Лондон, пятница, 19 мая 1939 года

      Утром к Чемберлену на Даунинг-стрит, 10 приехал американский посол в Лондоне Джозеф Кеннеди.
      – Я на несколько минут, – сказал посол премьер-министру, когда они остались в кабинете вдвоем. – Вы помните, после Мюнхена я говорил, что английский народ должен воздвигнуть вам статую – вы спасли тогда Британию и Европу от войны.
      – Так никто и не воздвиг, – мрачно усмехнулся Чемберлен.
      – Не только английский народ, но все народы мира, – продолжал Кеннеди, – будут обязаны это сделать, если сейчас вы вновь спасете мир.
      Пятидесятилетний миллионер, оказавший немало услуг Рузвельту во время избирательной кампании, Джозеф Кеннеди получил за это в прошлом году пост посла в Лондоне. И сразу же стал здесь сенсацией сезона: беспрецедентный случай в дипломатическом корпусе – посол был отцом девяти детей. Пять дочерей и четыре сына (один из которых – Джон – станет президентом Соединенных Штатов). Фотографии семейства Кеннеди не сходили со страниц английских газет. Шесть университетов избрали посла почетным доктором права.
      Но в деятельности посла была сторона, о которой газеты не писали. Он стал одним из активных участников встреч по воскресеньям в Клайвдене. Поначалу Нэнси Астор пригласила его просто как лондонскую знаменитость. Но вскоре выяснилось, что взгляды Кеннеди полностью совпадают со взглядами других постоянных гостей Асторов. Он верил в могущество гитлеровской Германии, не верил в способность Британии противостоять ей и совсем не жаловал Советский Союз. Он стал апостолом «умиротворения», с его советами считался Чемберлен.
      – Вы можете и должны вновь спасти мир, – оказал Кеннеди. – Я гарантирую вам поддержку Америки. Нужен новый Мюнхен. У английского бизнеса серьезные интересы в Германии. Немцы со своей стороны заинтересованы в английском капитале. На днях здесь, в Лондоне, я встречался с одним человеком из ближайшего окружения Геринга. Его имя вам мало что скажет – Гельмут Вольтат. Он подтвердил заинтересованность Берлина в широком соглашении с Англией. В июне он снова будет в Лондоне. Кому-то из ваших людей, вероятно Вильсону, надо с ним встретиться – Вильсона в Берлине уважают, его весьма ценит сам Риббентроп.
      – Вы думаете соглашение возможно?
      – Уверен, – сказал Кеннеди и откланялся.
      Как всегда без стука из смежной комнаты тихо вошел Хорас Вильсон.
      – Хорас, вы помните Гельмута Вольтата? – спросил Чемберлен.
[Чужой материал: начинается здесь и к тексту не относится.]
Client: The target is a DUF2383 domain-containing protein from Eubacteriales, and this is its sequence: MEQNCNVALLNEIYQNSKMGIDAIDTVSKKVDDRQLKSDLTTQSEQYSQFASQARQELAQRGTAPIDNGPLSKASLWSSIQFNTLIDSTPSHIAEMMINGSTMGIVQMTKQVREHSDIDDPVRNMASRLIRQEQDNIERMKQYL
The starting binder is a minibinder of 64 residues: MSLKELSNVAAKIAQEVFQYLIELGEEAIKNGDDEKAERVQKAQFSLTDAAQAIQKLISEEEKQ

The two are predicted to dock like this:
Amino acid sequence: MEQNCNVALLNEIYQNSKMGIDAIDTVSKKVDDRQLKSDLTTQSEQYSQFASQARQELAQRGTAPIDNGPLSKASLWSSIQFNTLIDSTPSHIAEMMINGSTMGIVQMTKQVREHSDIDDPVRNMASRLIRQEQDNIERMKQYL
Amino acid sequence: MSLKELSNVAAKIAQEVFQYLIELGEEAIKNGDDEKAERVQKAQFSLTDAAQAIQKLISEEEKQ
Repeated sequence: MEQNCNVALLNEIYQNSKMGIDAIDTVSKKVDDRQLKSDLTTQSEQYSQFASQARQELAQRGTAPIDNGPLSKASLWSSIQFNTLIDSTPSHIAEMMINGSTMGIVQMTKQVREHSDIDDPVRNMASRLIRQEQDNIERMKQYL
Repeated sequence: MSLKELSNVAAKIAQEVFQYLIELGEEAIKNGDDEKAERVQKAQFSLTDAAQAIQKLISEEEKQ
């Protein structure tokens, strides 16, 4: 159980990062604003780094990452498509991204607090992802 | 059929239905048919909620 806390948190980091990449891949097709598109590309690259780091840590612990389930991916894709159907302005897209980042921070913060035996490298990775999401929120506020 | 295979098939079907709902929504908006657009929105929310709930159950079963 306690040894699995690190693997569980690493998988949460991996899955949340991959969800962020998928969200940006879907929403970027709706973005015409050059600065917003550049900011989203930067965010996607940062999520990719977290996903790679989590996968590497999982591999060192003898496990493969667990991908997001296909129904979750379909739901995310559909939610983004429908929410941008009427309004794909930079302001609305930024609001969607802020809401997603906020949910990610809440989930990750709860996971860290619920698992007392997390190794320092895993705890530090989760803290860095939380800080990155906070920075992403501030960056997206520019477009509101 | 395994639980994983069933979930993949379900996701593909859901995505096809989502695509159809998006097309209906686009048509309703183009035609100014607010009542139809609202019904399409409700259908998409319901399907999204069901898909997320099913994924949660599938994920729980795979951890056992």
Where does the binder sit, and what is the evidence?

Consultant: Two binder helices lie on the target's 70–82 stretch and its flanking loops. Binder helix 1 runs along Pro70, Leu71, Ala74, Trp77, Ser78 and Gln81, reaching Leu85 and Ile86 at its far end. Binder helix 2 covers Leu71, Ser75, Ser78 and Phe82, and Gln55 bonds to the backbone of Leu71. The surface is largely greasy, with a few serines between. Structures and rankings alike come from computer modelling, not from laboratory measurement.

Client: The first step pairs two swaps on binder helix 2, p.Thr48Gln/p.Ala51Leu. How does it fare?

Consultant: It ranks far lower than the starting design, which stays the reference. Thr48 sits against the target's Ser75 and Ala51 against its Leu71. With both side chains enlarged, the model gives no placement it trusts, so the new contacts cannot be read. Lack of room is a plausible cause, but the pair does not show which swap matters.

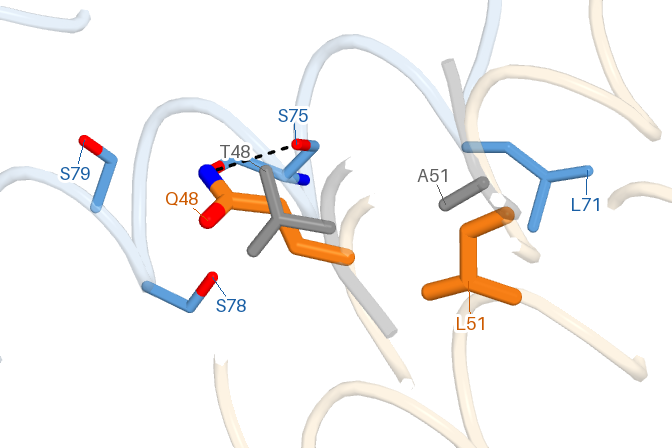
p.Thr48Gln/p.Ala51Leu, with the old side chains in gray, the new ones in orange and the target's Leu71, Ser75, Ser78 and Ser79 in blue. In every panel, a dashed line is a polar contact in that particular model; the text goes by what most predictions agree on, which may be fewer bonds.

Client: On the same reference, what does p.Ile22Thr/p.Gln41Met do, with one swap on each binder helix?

      – Да, сэр, – почтительно ответил Вильсон.
      – Хорас, – сказал Чемберлен, – когда мюнхенское соглашение в прошлом сентябре было под угрозой, его спасли вы – я этого никогда не забуду. Сейчас вам надлежит заняться еще более тонким делом. Вольтат в июне будет в Лондоне, вы должны с ним встретиться и нащупать почву для соглашения.
      Вильсон кивнул головой. В кабинет вошел Галифакс.
      – Господа, Москва ждет нашего ответа на свои последние предложения. Кажется, мы подходим к моменту, когда надо сделать выбор – или пакт с большевиками, или провал наших переговоров с ними со всеми вытекающими отсюда последствиями.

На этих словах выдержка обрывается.